Exercise goal: Your answer must be every line of the data that holds the string "structures".

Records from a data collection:

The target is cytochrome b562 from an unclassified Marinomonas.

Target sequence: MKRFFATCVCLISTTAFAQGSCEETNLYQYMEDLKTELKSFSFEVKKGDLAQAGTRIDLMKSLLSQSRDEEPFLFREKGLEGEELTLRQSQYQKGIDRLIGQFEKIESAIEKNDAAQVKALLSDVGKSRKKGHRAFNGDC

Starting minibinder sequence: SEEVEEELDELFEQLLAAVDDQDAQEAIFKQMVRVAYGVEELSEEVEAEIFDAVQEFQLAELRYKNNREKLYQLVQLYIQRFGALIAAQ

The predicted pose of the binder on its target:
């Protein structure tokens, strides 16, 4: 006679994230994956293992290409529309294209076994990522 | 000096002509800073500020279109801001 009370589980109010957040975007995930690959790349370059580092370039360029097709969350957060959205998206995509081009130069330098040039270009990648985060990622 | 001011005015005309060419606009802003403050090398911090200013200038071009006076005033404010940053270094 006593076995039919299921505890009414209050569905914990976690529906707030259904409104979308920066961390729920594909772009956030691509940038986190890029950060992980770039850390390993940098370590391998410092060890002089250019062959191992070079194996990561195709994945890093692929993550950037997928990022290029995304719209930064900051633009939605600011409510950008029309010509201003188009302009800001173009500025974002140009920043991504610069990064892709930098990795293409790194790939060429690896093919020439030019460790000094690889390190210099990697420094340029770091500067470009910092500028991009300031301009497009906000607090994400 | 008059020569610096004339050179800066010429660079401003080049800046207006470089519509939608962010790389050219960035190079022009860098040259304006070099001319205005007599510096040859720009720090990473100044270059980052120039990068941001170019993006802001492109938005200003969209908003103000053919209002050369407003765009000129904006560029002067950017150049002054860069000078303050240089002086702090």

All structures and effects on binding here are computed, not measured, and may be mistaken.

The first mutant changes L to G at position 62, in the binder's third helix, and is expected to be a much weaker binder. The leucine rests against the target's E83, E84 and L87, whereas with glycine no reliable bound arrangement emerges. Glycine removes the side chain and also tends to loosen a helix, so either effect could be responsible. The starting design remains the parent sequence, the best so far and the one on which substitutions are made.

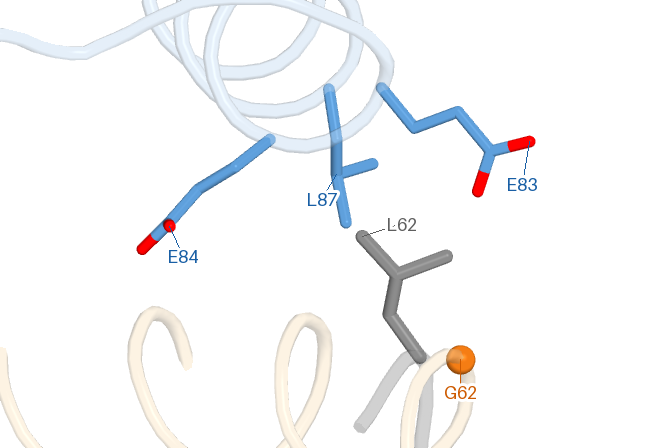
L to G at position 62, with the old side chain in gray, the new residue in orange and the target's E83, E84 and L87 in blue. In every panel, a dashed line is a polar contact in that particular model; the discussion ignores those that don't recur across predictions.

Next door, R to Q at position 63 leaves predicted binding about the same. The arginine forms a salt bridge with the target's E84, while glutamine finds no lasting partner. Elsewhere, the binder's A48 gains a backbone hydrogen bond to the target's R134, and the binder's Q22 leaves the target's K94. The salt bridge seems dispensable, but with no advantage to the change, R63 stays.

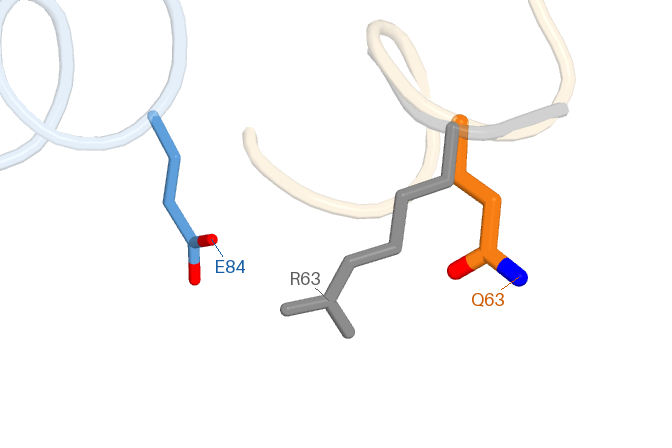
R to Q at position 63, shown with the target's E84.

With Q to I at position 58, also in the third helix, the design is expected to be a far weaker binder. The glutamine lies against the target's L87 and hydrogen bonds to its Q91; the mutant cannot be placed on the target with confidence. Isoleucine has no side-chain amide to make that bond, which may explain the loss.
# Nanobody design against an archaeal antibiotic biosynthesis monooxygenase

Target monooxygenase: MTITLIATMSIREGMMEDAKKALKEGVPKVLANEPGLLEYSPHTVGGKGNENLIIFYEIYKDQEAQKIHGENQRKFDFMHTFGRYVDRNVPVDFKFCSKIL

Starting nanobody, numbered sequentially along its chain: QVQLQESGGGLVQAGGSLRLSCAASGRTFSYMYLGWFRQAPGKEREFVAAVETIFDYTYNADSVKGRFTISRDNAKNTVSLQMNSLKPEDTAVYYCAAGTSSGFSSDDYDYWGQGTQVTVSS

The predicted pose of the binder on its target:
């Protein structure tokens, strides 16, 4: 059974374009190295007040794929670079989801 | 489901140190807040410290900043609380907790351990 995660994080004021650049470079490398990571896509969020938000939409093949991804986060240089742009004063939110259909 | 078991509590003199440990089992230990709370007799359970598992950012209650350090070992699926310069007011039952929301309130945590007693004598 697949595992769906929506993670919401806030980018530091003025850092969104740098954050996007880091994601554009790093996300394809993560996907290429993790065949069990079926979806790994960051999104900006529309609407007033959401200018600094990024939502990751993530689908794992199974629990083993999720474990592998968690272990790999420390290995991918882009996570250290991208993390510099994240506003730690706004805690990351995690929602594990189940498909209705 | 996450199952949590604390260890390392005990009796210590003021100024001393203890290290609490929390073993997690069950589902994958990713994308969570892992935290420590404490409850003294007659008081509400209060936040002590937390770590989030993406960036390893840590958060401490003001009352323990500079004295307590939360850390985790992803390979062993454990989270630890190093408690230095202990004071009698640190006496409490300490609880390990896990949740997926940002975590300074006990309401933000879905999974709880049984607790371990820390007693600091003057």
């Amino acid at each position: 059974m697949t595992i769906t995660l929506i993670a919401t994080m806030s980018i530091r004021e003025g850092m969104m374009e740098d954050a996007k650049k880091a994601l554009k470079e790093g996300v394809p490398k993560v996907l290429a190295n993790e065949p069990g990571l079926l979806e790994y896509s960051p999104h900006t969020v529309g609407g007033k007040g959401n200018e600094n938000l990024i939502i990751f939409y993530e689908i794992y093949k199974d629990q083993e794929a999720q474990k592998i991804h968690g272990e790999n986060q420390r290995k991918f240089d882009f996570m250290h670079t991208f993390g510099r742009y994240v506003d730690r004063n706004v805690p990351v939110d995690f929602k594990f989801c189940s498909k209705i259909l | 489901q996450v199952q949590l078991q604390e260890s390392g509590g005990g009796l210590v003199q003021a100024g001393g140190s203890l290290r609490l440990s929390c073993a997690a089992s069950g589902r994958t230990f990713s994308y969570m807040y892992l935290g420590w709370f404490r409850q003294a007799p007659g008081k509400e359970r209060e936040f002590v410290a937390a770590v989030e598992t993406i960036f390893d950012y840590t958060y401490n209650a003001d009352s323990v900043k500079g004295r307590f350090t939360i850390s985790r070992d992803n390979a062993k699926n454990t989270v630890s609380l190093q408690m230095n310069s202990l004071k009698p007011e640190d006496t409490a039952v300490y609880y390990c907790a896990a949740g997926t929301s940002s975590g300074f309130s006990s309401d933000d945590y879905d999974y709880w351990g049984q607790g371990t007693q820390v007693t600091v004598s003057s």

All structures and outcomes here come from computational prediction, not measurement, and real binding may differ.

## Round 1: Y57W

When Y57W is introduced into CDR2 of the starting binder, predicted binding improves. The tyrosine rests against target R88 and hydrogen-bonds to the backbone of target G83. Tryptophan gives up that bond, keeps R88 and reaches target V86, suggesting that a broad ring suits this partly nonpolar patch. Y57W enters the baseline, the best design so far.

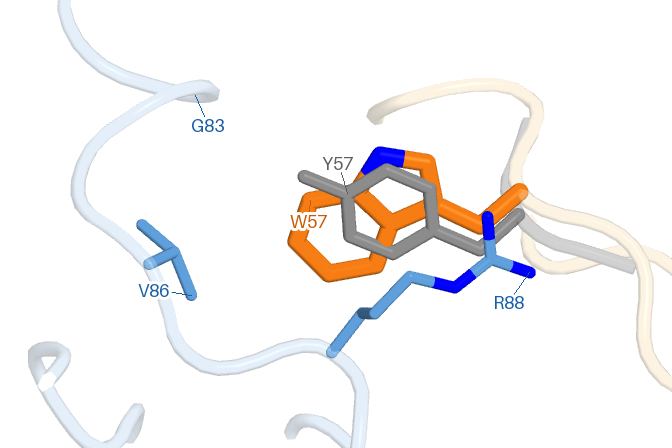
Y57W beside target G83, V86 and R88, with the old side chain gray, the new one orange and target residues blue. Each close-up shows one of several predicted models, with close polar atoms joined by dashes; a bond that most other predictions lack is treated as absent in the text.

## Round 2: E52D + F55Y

Exercise output:
All structures and effects on binding here are computed, not measured, and may be mistaken.
All structures and outcomes here come from computational prediction, not measurement, and real binding may differ.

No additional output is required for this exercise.